*TASK STATEMENT*. Lines outside the range are not wanted. Give again exactly the lines between the line holding "N34K is shown" and the line holding "E5W is shown with target R88, E91 and L92.", inclusive, from the listing below.

*SOURCE MATERIAL*.
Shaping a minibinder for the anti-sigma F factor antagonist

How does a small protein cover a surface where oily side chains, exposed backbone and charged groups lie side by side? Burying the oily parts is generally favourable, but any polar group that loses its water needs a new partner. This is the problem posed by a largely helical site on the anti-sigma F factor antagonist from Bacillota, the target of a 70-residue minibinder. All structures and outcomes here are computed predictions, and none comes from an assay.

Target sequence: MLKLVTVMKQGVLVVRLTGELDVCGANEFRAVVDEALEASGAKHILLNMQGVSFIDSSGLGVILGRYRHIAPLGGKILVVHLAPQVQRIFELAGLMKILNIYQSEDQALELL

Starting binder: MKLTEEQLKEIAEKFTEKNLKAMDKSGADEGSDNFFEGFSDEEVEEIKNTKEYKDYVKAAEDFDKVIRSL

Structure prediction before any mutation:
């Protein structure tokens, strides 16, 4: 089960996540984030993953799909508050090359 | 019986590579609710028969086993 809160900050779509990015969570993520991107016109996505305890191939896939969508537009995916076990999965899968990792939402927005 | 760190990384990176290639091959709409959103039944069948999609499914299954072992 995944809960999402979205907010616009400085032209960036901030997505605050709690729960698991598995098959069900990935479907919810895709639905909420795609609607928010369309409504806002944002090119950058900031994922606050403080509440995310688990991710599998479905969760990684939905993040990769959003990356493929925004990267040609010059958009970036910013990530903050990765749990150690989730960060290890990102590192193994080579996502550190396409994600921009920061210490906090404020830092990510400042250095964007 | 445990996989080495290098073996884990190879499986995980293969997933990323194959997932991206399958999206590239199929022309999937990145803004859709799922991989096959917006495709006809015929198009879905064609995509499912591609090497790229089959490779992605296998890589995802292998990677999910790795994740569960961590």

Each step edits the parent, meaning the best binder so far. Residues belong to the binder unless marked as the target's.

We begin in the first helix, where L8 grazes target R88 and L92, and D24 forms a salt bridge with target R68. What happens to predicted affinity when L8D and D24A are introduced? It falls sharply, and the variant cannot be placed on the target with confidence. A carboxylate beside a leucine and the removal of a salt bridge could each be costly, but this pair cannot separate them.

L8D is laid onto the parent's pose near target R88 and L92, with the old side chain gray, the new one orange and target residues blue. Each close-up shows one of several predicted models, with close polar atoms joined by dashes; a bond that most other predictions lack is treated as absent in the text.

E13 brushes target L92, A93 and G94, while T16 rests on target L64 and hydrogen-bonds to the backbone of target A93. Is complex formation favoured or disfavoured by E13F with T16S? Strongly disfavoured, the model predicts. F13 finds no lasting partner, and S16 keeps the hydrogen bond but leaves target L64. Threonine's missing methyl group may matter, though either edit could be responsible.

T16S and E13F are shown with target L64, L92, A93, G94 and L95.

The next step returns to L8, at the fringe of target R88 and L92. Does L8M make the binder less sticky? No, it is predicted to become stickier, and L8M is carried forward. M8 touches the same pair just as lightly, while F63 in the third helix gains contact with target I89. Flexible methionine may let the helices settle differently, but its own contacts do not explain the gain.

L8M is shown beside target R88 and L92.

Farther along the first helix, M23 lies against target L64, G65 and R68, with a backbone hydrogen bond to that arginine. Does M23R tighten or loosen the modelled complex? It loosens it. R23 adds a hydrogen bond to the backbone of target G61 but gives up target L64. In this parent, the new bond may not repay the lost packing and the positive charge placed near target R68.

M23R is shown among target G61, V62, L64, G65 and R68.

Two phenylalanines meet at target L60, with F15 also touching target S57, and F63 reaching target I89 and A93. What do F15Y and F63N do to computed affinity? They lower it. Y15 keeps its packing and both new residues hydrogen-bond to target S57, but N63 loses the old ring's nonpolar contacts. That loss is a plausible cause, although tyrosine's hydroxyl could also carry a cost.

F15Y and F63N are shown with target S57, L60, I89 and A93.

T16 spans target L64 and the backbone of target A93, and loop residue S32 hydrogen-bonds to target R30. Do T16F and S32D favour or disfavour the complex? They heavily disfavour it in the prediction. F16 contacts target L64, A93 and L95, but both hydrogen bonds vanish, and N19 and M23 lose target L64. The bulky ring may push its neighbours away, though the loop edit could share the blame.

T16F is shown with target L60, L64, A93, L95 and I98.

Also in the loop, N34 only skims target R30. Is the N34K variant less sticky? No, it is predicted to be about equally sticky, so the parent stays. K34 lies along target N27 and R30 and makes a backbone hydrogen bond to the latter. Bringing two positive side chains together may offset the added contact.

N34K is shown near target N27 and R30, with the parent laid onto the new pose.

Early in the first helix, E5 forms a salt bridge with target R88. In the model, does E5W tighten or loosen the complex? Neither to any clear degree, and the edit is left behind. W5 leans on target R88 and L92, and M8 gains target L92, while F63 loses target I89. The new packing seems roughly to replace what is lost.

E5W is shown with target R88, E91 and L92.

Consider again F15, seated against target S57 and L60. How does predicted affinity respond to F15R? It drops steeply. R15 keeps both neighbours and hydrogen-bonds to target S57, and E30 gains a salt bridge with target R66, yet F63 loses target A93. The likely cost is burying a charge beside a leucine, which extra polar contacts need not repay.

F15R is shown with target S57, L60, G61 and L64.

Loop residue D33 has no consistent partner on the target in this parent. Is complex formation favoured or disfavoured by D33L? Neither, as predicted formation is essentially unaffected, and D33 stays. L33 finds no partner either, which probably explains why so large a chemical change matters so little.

==

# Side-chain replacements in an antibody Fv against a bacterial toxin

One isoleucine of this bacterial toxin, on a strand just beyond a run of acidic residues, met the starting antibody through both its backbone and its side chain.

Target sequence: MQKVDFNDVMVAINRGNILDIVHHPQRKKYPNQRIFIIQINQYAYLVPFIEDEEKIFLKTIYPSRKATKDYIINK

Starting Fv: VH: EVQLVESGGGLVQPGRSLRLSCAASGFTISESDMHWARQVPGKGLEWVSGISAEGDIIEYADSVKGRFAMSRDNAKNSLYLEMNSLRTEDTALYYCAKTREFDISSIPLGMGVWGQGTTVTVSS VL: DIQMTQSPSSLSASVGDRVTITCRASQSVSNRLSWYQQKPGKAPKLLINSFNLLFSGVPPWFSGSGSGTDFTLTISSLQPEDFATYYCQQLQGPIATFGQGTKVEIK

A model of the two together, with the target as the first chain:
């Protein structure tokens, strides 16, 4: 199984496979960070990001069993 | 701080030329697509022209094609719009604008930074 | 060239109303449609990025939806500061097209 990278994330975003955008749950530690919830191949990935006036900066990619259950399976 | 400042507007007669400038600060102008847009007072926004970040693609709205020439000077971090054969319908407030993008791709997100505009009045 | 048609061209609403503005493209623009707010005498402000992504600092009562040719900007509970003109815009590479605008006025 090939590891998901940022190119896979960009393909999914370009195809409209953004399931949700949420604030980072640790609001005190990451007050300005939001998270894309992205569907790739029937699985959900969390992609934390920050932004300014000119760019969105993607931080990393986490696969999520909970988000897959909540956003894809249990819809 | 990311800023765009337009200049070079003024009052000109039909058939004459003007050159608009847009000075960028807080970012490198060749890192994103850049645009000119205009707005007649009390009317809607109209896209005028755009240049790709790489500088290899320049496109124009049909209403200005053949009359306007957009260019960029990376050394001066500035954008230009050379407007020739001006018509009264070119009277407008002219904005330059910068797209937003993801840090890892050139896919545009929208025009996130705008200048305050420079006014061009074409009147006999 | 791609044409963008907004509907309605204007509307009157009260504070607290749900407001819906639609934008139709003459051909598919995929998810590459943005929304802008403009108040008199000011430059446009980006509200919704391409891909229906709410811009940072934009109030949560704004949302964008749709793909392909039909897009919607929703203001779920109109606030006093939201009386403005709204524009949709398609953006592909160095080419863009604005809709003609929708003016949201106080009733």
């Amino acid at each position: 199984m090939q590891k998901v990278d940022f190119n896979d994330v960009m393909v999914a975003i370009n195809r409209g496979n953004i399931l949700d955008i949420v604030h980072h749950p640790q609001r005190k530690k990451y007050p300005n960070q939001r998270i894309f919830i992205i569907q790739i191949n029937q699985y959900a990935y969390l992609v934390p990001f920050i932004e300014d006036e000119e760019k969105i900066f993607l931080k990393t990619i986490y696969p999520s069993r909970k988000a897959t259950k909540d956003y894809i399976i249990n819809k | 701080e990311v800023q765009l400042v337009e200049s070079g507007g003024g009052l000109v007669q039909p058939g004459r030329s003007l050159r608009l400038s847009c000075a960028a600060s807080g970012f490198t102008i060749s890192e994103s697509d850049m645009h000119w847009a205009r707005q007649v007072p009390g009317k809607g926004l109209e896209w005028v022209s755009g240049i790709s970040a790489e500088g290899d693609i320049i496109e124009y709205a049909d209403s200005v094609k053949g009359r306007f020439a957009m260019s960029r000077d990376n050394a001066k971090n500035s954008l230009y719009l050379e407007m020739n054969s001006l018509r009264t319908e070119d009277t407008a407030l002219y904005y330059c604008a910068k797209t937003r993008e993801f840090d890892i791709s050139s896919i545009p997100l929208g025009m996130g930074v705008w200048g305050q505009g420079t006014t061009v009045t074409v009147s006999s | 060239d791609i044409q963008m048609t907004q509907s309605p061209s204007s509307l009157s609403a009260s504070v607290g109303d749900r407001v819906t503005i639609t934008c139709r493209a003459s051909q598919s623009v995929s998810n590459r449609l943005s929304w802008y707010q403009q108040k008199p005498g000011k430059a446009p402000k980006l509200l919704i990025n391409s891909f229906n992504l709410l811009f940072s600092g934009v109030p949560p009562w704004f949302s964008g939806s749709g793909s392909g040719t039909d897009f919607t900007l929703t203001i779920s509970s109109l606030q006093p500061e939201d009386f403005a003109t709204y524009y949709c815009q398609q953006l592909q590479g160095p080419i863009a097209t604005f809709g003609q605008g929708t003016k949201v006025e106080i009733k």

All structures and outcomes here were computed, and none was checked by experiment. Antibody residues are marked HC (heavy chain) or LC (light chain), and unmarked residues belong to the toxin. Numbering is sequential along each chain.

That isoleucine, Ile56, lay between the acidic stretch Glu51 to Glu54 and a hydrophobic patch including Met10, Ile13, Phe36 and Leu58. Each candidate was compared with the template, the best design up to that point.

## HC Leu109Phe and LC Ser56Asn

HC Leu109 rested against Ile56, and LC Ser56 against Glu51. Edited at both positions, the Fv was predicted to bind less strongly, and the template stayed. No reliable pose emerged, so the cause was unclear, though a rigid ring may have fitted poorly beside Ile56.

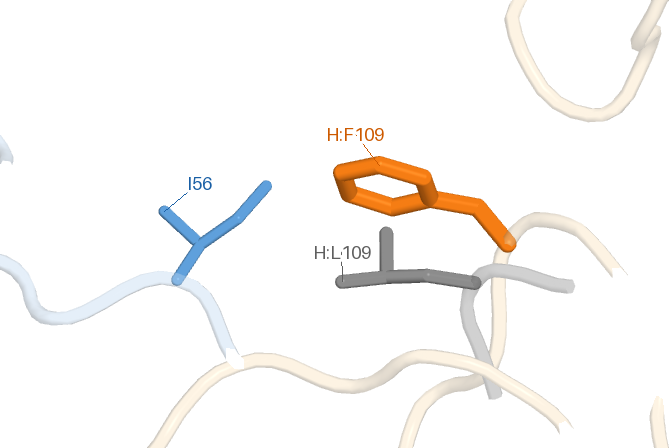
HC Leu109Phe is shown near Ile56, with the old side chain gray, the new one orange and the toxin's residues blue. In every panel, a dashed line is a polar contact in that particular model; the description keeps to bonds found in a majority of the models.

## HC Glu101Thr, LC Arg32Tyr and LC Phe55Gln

*THE ANSWER*.
N34K is shown near target N27 and R30, with the parent laid onto the new pose.

Early in the first helix, E5 forms a salt bridge with target R88. In the model, does E5W tighten or loosen the complex? Neither to any clear degree, and the edit is left behind. W5 leans on target R88 and L92, and M8 gains target L92, while F63 loses target I89. The new packing seems roughly to replace what is lost.

E5W is shown with target R88, E91 and L92.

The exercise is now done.